Top of SOURCE MATERIAL
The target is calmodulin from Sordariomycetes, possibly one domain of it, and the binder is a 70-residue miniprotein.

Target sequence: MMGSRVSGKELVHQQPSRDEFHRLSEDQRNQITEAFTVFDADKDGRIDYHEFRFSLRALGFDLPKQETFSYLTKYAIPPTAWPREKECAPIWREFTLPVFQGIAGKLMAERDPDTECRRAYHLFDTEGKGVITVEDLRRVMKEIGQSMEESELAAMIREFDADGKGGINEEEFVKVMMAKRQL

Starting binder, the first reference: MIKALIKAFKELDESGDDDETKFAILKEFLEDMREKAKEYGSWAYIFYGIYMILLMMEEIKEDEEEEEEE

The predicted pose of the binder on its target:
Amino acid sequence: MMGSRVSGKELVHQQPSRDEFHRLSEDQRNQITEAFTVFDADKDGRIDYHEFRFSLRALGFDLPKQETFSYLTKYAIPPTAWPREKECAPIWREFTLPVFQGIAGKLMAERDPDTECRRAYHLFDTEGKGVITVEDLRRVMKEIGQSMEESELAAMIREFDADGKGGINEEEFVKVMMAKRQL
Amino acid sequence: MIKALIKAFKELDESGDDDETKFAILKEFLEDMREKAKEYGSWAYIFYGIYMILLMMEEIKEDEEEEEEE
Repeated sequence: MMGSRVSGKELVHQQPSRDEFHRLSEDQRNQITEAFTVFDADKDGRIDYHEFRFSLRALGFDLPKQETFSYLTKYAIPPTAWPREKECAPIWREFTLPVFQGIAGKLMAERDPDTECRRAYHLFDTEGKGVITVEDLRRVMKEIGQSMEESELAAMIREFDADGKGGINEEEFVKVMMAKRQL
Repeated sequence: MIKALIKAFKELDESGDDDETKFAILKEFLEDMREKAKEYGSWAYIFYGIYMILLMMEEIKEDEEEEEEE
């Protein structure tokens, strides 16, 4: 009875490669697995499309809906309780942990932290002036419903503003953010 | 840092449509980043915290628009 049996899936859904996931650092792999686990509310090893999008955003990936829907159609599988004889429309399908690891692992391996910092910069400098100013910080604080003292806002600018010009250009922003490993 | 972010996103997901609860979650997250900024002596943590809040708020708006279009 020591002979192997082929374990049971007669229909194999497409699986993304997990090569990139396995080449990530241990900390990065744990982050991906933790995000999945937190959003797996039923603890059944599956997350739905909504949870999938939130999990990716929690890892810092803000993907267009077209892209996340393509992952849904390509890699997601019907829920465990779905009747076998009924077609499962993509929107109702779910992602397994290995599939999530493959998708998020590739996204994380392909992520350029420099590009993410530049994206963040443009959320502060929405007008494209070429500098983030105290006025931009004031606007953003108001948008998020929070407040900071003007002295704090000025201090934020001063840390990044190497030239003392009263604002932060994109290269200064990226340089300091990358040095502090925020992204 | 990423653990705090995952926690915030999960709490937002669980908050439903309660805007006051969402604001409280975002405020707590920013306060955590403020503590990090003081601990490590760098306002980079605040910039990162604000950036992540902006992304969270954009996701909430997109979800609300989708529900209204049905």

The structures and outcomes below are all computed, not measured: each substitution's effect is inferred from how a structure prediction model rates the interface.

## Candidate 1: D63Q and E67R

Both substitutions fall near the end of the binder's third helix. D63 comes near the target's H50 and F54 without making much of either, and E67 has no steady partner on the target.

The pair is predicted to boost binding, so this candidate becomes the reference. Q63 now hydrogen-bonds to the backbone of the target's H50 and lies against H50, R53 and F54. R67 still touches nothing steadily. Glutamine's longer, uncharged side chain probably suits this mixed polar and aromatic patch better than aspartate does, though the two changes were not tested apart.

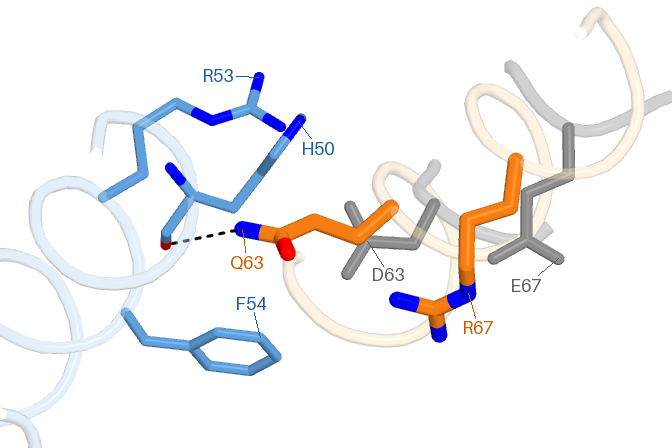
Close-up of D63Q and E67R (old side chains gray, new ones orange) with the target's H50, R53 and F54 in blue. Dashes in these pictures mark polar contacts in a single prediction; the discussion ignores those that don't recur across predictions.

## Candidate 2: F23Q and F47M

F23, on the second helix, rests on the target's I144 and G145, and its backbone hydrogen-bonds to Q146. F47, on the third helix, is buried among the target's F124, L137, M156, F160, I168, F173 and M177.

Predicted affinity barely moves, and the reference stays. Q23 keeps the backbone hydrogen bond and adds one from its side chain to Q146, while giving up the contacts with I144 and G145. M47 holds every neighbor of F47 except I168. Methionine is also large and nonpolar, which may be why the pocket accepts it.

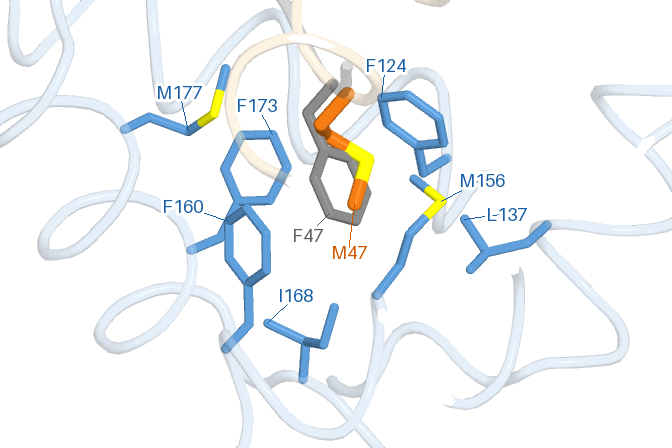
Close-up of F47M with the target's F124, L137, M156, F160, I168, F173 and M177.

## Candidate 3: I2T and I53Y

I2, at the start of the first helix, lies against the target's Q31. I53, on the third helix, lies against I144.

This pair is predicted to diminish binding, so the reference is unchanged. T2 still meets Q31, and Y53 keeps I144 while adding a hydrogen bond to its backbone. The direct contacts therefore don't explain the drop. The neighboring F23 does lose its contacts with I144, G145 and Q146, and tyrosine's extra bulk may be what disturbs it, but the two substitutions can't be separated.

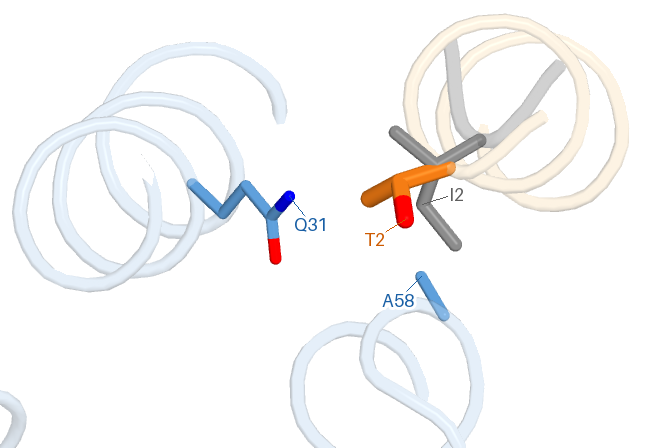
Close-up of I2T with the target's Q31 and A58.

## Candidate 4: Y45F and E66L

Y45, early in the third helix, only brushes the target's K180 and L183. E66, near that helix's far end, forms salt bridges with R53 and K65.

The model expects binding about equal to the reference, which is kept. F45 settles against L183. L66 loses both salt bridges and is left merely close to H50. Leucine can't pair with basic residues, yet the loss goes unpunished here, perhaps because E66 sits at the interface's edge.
Bottom of SOURCE MATERIAL
■ HOW TO COMPLETE THIS TASK:
Each entry above should be written out again exactly, without its pictures.

■ WRITTEN ANSWER:
The target is calmodulin from Sordariomycetes, possibly one domain of it, and the binder is a 70-residue miniprotein.

Target sequence: MMGSRVSGKELVHQQPSRDEFHRLSEDQRNQITEAFTVFDADKDGRIDYHEFRFSLRALGFDLPKQETFSYLTKYAIPPTAWPREKECAPIWREFTLPVFQGIAGKLMAERDPDTECRRAYHLFDTEGKGVITVEDLRRVMKEIGQSMEESELAAMIREFDADGKGGINEEEFVKVMMAKRQL

Starting binder, the first reference: MIKALIKAFKELDESGDDDETKFAILKEFLEDMREKAKEYGSWAYIFYGIYMILLMMEEIKEDEEEEEEE

The predicted pose of the binder on its target:
Amino acid sequence: MMGSRVSGKELVHQQPSRDEFHRLSEDQRNQITEAFTVFDADKDGRIDYHEFRFSLRALGFDLPKQETFSYLTKYAIPPTAWPREKECAPIWREFTLPVFQGIAGKLMAERDPDTECRRAYHLFDTEGKGVITVEDLRRVMKEIGQSMEESELAAMIREFDADGKGGINEEEFVKVMMAKRQL
Amino acid sequence: MIKALIKAFKELDESGDDDETKFAILKEFLEDMREKAKEYGSWAYIFYGIYMILLMMEEIKEDEEEEEEE
Repeated sequence: MMGSRVSGKELVHQQPSRDEFHRLSEDQRNQITEAFTVFDADKDGRIDYHEFRFSLRALGFDLPKQETFSYLTKYAIPPTAWPREKECAPIWREFTLPVFQGIAGKLMAERDPDTECRRAYHLFDTEGKGVITVEDLRRVMKEIGQSMEESELAAMIREFDADGKGGINEEEFVKVMMAKRQL
Repeated sequence: MIKALIKAFKELDESGDDDETKFAILKEFLEDMREKAKEYGSWAYIFYGIYMILLMMEEIKEDEEEEEEE
């Protein structure tokens, strides 16, 4: 009875490669697995499309809906309780942990932290002036419903503003953010 | 840092449509980043915290628009 049996899936859904996931650092792999686990509310090893999008955003990936829907159609599988004889429309399908690891692992391996910092910069400098100013910080604080003292806002600018010009250009922003490993 | 972010996103997901609860979650997250900024002596943590809040708020708006279009 020591002979192997082929374990049971007669229909194999497409699986993304997990090569990139396995080449990530241990900390990065744990982050991906933790995000999945937190959003797996039923603890059944599956997350739905909504949870999938939130999990990716929690890892810092803000993907267009077209892209996340393509992952849904390509890699997601019907829920465990779905009747076998009924077609499962993509929107109702779910992602397994290995599939999530493959998708998020590739996204994380392909992520350029420099590009993410530049994206963040443009959320502060929405007008494209070429500098983030105290006025931009004031606007953003108001948008998020929070407040900071003007002295704090000025201090934020001063840390990044190497030239003392009263604002932060994109290269200064990226340089300091990358040095502090925020992204 | 990423653990705090995952926690915030999960709490937002669980908050439903309660805007006051969402604001409280975002405020707590920013306060955590403020503590990090003081601990490590760098306002980079605040910039990162604000950036992540902006992304969270954009996701909430997109979800609300989708529900209204049905």

The structures and outcomes below are all computed, not measured: each substitution's effect is inferred from how a structure prediction model rates the interface.

## Candidate 1: D63Q and E67R

Both substitutions fall near the end of the binder's third helix. D63 comes near the target's H50 and F54 without making much of either, and E67 has no steady partner on the target.

The pair is predicted to boost binding, so this candidate becomes the reference. Q63 now hydrogen-bonds to the backbone of the target's H50 and lies against H50, R53 and F54. R67 still touches nothing steadily. Glutamine's longer, uncharged side chain probably suits this mixed polar and aromatic patch better than aspartate does, though the two changes were not tested apart.

Close-up of D63Q and E67R (old side chains gray, new ones orange) with the target's H50, R53 and F54 in blue. Dashes in these pictures mark polar contacts in a single prediction; the discussion ignores those that don't recur across predictions.

## Candidate 2: F23Q and F47M

F23, on the second helix, rests on the target's I144 and G145, and its backbone hydrogen-bonds to Q146. F47, on the third helix, is buried among the target's F124, L137, M156, F160, I168, F173 and M177.

Predicted affinity barely moves, and the reference stays. Q23 keeps the backbone hydrogen bond and adds one from its side chain to Q146, while giving up the contacts with I144 and G145. M47 holds every neighbor of F47 except I168. Methionine is also large and nonpolar, which may be why the pocket accepts it.

Close-up of F47M with the target's F124, L137, M156, F160, I168, F173 and M177.

## Candidate 3: I2T and I53Y

I2, at the start of the first helix, lies against the target's Q31. I53, on the third helix, lies against I144.

This pair is predicted to diminish binding, so the reference is unchanged. T2 still meets Q31, and Y53 keeps I144 while adding a hydrogen bond to its backbone. The direct contacts therefore don't explain the drop. The neighboring F23 does lose its contacts with I144, G145 and Q146, and tyrosine's extra bulk may be what disturbs it, but the two substitutions can't be separated.

Close-up of I2T with the target's Q31 and A58.

## Candidate 4: Y45F and E66L

Y45, early in the third helix, only brushes the target's K180 and L183. E66, near that helix's far end, forms salt bridges with R53 and K65.

The model expects binding about equal to the reference, which is kept. F45 settles against L183. L66 loses both salt bridges and is left merely close to H50. Leucine can't pair with basic residues, yet the loss goes unpunished here, perhaps because E66 sits at the interface's edge.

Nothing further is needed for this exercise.